(Dataset excerpts)
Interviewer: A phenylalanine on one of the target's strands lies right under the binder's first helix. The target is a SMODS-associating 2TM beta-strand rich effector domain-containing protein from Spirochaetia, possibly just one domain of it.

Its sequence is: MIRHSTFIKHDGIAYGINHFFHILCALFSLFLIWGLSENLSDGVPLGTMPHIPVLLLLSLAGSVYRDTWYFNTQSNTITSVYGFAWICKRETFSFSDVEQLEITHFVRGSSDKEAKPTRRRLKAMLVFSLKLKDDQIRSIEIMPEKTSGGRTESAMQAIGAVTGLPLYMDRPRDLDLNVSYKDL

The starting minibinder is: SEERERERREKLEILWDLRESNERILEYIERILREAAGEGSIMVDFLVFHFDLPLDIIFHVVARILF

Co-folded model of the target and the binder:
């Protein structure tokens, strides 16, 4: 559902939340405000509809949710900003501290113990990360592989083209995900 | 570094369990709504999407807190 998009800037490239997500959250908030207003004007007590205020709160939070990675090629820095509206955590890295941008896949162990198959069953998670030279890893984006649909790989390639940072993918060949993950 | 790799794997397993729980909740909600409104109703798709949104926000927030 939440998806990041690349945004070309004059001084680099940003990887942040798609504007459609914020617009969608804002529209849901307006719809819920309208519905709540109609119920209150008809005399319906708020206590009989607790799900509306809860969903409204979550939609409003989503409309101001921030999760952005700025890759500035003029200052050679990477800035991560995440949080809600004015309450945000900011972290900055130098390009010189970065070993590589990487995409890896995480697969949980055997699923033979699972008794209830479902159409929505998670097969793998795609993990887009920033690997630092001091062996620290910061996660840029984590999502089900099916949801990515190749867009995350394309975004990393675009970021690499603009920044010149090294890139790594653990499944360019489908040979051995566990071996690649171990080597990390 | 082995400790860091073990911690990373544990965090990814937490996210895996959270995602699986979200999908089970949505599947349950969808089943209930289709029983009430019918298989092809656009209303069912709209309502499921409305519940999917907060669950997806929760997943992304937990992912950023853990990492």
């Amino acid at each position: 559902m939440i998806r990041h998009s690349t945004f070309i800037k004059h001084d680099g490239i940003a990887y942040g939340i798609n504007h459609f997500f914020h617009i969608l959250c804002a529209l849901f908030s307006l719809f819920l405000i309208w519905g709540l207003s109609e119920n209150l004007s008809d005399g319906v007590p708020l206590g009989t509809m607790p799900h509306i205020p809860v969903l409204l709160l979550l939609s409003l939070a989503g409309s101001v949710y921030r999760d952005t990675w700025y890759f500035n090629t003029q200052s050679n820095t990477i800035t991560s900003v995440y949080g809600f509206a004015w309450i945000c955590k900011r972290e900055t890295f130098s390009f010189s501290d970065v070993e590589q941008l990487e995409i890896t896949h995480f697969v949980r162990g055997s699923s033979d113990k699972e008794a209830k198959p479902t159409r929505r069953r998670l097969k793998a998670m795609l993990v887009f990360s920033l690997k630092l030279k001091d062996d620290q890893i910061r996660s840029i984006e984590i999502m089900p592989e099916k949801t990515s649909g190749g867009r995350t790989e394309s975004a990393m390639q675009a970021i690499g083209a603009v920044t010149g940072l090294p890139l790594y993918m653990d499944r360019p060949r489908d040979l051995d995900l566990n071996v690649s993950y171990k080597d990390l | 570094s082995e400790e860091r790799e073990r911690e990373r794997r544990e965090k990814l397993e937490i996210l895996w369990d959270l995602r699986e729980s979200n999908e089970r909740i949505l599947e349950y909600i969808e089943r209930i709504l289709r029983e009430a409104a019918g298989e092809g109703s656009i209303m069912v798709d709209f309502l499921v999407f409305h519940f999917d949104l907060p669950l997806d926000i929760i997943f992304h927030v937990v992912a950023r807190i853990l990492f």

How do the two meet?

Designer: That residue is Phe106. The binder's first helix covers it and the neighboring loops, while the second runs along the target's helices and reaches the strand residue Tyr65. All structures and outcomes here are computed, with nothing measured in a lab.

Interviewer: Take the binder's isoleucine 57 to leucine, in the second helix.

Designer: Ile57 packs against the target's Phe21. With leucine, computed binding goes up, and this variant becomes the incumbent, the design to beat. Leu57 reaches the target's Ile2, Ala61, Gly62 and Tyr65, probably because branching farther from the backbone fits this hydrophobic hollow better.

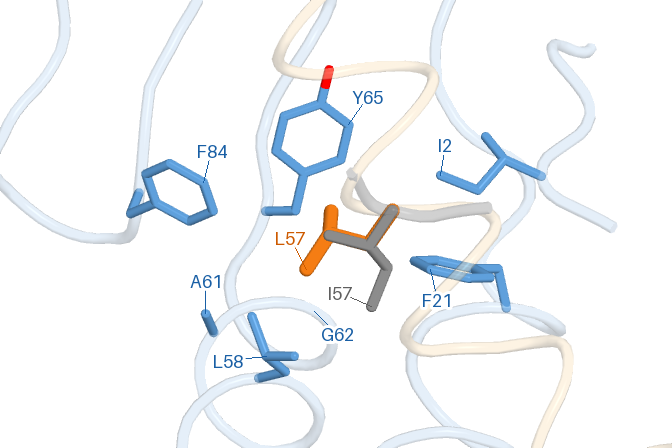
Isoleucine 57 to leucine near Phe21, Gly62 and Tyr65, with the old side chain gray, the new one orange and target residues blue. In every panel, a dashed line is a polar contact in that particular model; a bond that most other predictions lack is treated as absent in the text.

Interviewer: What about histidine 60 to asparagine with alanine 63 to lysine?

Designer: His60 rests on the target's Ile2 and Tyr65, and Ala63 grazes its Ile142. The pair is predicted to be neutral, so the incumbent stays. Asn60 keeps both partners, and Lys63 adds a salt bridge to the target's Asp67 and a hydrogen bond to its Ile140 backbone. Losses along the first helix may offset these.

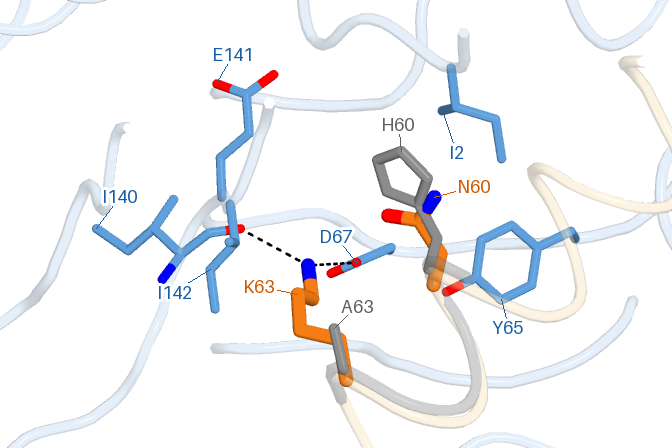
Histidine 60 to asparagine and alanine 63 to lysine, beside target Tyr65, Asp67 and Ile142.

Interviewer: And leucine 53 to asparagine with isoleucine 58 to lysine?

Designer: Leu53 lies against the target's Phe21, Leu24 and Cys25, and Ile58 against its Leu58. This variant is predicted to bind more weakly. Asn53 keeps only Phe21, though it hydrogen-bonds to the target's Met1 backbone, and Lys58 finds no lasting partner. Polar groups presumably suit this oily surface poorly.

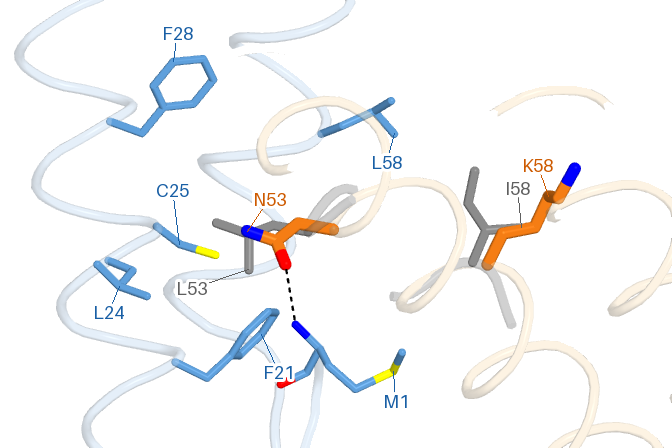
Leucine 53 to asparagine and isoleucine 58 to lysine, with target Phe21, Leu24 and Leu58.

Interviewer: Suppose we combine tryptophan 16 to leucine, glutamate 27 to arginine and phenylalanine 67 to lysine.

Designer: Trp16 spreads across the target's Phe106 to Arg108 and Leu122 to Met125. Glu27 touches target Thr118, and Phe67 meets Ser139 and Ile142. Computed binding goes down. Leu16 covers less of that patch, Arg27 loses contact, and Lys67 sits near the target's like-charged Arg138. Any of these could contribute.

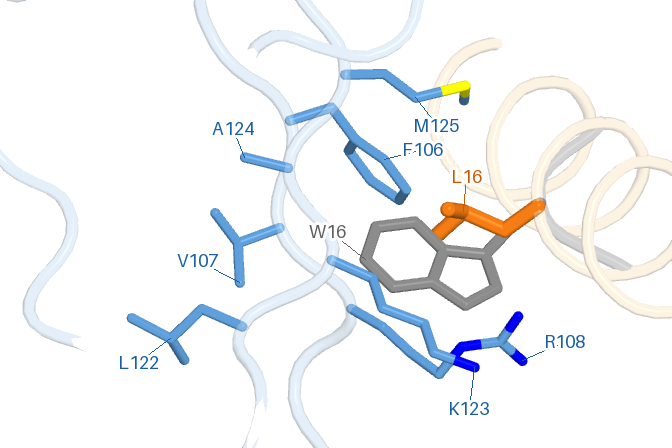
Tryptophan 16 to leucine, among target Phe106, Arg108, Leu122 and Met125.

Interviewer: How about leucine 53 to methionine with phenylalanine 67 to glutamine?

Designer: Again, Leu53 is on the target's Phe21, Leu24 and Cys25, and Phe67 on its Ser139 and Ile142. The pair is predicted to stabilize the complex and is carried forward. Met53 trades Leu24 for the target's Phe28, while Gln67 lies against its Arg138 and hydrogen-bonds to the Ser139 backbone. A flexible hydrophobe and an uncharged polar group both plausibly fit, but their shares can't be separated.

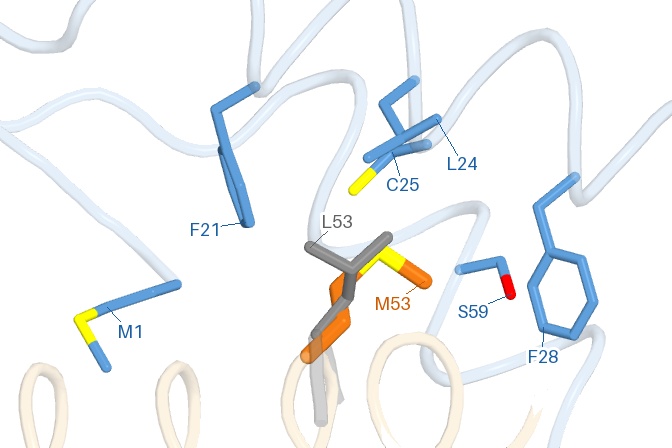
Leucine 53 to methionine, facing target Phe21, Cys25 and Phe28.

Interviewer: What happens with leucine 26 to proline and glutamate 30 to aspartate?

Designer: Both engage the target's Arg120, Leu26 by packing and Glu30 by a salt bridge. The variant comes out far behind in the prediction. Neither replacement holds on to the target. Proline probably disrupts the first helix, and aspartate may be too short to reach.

* **EXERCISE**:
For the string "about", filter the data and copy out each line where it occurs.

* **OUTPUT FOR THIS EXERCISE**:
Interviewer: What about histidine 60 to asparagine with alanine 63 to lysine?
Interviewer: How about leucine 53 to methionine with phenylalanine 67 to glutamine?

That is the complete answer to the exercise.